The invention relates to an improved process for the preparation of secondary aliphatic amypes with alkyl radicals containing from 7 to 24 carbon atoms, the alkyl radical being limiting or unsaturated, straight or branched chain.

It is known that alcohols can be converted to amines by aminolysis with ammonia alone or with ammonia and hydrogen. According to previously known methods, the process is carried out continuously in the presence of dehydration catalysts of aluminum oxide in the gas phase and, preferably, at atmospheric pressure 1. According to newer methods, hydrogenation-dehydrogenation catalysts are used, such as nickel and cobalt catalysts, and the process is carried out liquid phase at a pressure of from atmospheric to 300 air pressure (2. However, from the well-known published data, it is obvious that the amplification of high alcohols at atmospheric pressure always results in a mixture and primary, secondary and tertiary amines. Industrial production of secondary aliphatic amines from higher alcohols is practically impossible to accomplish in the gas phase due to side reactions, such as olefin formation, dehydrogenation, resinification.
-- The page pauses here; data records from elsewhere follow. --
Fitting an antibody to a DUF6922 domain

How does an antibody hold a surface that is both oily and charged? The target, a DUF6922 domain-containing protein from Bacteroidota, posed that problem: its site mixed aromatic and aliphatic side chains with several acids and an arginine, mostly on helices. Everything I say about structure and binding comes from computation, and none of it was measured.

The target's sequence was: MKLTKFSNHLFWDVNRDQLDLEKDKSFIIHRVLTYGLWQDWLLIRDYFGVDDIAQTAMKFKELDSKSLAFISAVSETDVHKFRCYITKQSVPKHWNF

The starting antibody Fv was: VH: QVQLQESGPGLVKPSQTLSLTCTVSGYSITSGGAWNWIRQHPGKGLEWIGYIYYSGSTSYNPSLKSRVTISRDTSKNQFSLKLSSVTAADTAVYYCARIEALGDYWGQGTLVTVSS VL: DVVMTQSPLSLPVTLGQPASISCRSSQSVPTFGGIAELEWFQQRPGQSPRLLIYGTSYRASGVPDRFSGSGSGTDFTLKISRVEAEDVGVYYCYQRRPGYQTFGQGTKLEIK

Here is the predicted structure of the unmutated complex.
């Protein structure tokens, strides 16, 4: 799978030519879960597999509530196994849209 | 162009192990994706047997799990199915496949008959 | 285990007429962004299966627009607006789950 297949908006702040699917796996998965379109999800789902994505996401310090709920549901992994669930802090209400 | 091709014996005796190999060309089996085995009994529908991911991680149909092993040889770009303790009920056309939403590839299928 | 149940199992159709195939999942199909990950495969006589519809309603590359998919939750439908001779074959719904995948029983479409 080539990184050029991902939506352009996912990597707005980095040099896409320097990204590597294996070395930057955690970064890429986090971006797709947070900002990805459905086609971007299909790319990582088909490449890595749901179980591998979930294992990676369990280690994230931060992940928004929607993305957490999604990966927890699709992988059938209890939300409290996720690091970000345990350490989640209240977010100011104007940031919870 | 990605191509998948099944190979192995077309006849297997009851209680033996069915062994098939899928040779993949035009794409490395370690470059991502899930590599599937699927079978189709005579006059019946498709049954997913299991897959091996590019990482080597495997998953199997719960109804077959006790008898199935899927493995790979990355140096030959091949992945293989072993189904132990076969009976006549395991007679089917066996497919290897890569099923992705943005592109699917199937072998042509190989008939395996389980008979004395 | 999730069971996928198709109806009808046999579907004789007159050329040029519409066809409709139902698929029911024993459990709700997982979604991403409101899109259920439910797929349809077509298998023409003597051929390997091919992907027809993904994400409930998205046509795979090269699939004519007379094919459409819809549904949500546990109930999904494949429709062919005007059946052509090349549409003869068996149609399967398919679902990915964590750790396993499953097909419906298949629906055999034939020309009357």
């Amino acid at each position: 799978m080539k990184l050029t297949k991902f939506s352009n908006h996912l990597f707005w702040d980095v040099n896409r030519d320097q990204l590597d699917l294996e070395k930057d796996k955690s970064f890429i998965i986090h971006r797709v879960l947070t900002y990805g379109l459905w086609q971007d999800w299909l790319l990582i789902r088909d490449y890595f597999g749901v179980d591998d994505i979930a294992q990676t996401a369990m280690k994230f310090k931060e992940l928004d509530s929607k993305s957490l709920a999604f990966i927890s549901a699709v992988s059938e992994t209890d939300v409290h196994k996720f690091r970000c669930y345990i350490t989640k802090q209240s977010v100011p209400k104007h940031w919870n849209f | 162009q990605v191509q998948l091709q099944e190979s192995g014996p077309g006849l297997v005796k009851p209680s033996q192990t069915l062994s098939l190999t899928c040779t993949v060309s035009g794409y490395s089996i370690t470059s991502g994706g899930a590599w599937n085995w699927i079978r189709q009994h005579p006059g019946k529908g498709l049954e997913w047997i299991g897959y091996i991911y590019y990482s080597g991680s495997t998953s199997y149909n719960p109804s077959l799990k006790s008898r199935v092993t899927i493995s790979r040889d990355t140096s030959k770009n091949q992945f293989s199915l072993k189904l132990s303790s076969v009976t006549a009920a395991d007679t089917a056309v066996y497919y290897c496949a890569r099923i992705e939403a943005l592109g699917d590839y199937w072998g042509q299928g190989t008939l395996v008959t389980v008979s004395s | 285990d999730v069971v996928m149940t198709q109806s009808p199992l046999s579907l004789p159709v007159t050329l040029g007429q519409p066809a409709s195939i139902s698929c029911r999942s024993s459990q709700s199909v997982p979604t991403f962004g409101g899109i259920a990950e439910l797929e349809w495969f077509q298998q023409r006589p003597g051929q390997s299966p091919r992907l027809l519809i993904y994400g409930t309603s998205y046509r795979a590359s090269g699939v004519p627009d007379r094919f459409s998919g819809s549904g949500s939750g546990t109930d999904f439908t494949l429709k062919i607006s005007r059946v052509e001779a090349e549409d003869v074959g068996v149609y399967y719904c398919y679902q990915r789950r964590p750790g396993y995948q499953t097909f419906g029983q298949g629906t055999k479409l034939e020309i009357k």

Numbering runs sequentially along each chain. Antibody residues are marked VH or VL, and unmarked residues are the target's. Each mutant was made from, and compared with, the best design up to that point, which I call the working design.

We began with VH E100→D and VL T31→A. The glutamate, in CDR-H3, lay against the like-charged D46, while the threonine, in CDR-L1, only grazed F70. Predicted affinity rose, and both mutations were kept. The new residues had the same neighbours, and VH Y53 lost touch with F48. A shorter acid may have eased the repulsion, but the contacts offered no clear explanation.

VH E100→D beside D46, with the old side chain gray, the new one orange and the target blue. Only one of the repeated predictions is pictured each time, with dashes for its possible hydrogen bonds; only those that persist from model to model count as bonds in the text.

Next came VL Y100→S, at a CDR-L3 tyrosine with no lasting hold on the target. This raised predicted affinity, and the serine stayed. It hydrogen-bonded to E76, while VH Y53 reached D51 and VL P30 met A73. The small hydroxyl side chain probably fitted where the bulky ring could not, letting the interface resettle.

Although there are a number of aminolysis methods for producing secondary amines, some of which are used on a large scale, however

unsatisfactory yields or small degrees of conversion are obtained {3, 4. In particular, there is a known method for producing amines from € 2 -Ci2 SiIRT at 140-230 ° C and a pressure of 10-25 atm by the action of ammonia and hydrogen on

The "forvomppt hydrogenation catalyst of the type V metal of the periodic system, however, in this case, using, for example, isoionyl alcohol as the starting material at a pressure of 17 MPa and at 200 ° C, the following results are obtained: the conversion to the starting alcohol is 70%, the share of the secondary amine in the resulting mixture of amines is also 70%, and in terms of isononyl alcohol, 49% 5.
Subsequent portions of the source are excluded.